AFP DUBAI (AFP-Jiji) — With Washington poised to curtail Iran’s oil exports, OPEC heavyweight Saudi Arabia and its partners stand ready to ramp up supplies even as market conditions remain uncertain, analysts say.
The renewal of sanctions on the Islamic republic comes at a time of major supply disruptions in several producer nations and as U.S. President Donald Trump aims to prevent an oil price hike.
Analysts expect that Iran’s oil exports, which reach around 2.5 million barrels per day in normal times, to plunge by 1 million to 2 million bpd when sanctions take effect on Nov. 5.
That is expected to strain an already tight market.
Outages in Libya, Venezuela, Nigeria, Mexico, Angola and others forced OPEC and non-OPEC producers in June to abandon an agreed cut in output and boost supplies.
“We are entering a very crucial period for the oil market,” the International Energy Agency said in a September report. “Things are tightening up.”
Saudi Arabia is the only producer with significant spare capacity of around 2 million bpd that can be tapped into to compensate for the loss of Iranian supplies.

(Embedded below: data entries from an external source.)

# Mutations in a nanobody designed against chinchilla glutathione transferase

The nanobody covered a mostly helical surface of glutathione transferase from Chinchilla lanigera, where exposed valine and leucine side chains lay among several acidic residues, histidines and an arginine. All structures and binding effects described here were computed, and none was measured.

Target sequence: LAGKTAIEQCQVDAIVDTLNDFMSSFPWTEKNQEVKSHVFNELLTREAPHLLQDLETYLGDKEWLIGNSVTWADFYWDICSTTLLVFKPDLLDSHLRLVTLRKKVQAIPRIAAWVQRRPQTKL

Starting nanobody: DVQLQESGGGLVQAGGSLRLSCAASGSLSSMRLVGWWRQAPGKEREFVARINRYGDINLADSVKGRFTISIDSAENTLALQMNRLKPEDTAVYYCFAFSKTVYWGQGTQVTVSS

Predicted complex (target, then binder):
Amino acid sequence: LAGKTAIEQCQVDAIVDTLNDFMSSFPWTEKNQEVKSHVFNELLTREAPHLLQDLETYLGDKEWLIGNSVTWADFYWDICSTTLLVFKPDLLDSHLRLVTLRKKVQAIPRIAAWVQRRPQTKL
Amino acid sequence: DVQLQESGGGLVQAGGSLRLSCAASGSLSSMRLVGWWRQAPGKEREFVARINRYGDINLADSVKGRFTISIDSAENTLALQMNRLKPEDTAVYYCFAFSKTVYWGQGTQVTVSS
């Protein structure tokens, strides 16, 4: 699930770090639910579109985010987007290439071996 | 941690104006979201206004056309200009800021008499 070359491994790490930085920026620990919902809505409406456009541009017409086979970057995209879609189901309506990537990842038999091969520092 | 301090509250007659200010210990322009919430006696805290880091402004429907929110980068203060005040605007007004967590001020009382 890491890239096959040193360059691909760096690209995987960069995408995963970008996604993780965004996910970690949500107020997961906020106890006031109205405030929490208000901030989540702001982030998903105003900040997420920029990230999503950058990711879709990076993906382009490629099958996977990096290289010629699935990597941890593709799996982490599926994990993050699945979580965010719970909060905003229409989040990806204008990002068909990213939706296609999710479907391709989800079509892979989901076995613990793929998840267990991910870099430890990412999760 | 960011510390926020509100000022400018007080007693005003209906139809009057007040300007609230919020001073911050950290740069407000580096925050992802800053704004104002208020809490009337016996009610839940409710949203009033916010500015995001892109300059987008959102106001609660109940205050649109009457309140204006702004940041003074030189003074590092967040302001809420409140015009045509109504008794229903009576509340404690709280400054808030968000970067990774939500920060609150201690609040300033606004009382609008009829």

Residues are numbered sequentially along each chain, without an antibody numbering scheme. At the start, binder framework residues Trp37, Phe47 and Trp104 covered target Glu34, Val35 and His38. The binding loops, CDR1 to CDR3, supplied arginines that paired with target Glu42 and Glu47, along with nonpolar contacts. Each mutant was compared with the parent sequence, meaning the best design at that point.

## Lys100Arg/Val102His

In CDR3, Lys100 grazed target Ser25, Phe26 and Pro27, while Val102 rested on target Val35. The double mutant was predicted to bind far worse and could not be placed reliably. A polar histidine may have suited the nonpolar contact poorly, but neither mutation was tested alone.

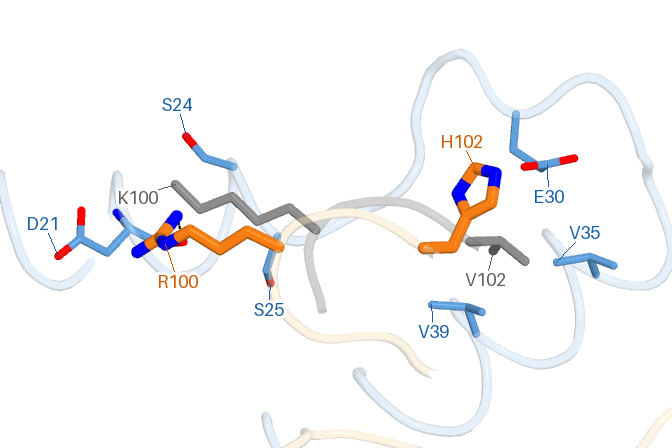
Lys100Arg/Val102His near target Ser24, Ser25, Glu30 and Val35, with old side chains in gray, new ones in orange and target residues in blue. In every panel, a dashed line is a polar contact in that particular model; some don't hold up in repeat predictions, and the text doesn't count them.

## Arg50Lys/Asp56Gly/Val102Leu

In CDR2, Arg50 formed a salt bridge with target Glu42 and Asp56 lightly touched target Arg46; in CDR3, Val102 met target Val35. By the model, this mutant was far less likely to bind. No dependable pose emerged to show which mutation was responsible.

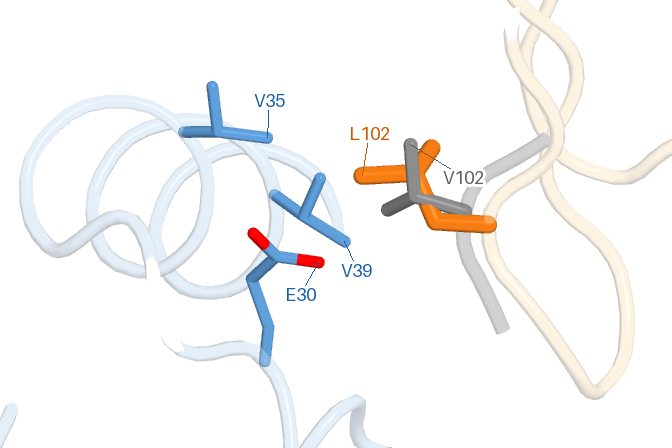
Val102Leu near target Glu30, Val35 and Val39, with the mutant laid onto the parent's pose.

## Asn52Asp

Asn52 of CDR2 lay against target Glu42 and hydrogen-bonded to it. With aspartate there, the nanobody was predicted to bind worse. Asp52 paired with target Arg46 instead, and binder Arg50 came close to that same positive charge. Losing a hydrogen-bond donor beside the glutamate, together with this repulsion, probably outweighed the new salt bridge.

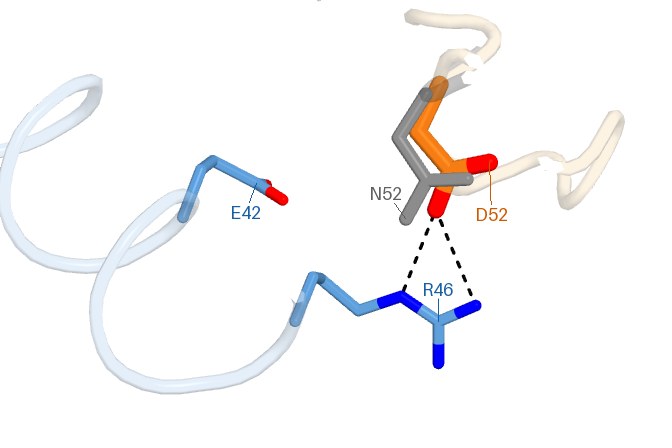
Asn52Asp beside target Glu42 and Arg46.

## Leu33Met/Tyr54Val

The kingdom has been under scrutiny after Saudi journalist Jamal Khashoggi — the former royal court insider-turned-critic — was killed in his country’s consulate in Istanbul in October.
Even as relations soured between the West and Riyadh over the murder of the Washington Post contributor, Saudi Arabia said it had no plans to wage a retaliatory oil embargo.
Saudi Energy Minister Khalid al-Falih said his country, which raised output by 700,000 bpd to 10.7 million bpd in October, was prepared to further bump up production to 12 million bpd.
“We have sanctions on Iran and nobody has a clue what Iranian exports will be,” he told the Russian news agency Tass last week.
In addition, there are potential declines in Libya, Nigeria, Mexico and Venezuela, he said, also pointing to uncertainty over U.S. shale oil production.
Falih said the kingdom could turn to its huge strategic reserves of around 300 billion barrels to meet global demand.
Anas al-Hajji, a Houston-based oil expert, said the fall in Iranian exports was tough to assess but he expected “less than what most analysts are talking about.”
“The Iranians have perfected their game working under sanctions. There will be a black market for Iranian crude,” Hajji said.
Saudi Arabia’s neighbors the United Arab Emirates and Kuwait can also raise their output by up to 300,000 bpd if needed.
Kuwaiti oil expert Kamel al-Harami said he doubts Riyadh can sustain production of 12 million bpd for a prolonged period.
“It is very unlikely ... They never even did 11 million bpd on a sustainable basis ... It’s unsustainable,” Harami said.
OPEC is constrained by low spare capacity in a tight market under threat from unplanned outages, low investment and unpredictable geopolitical unrest.
Iranian officials are betting on the unstable market conditions to beat U.S. sanctions.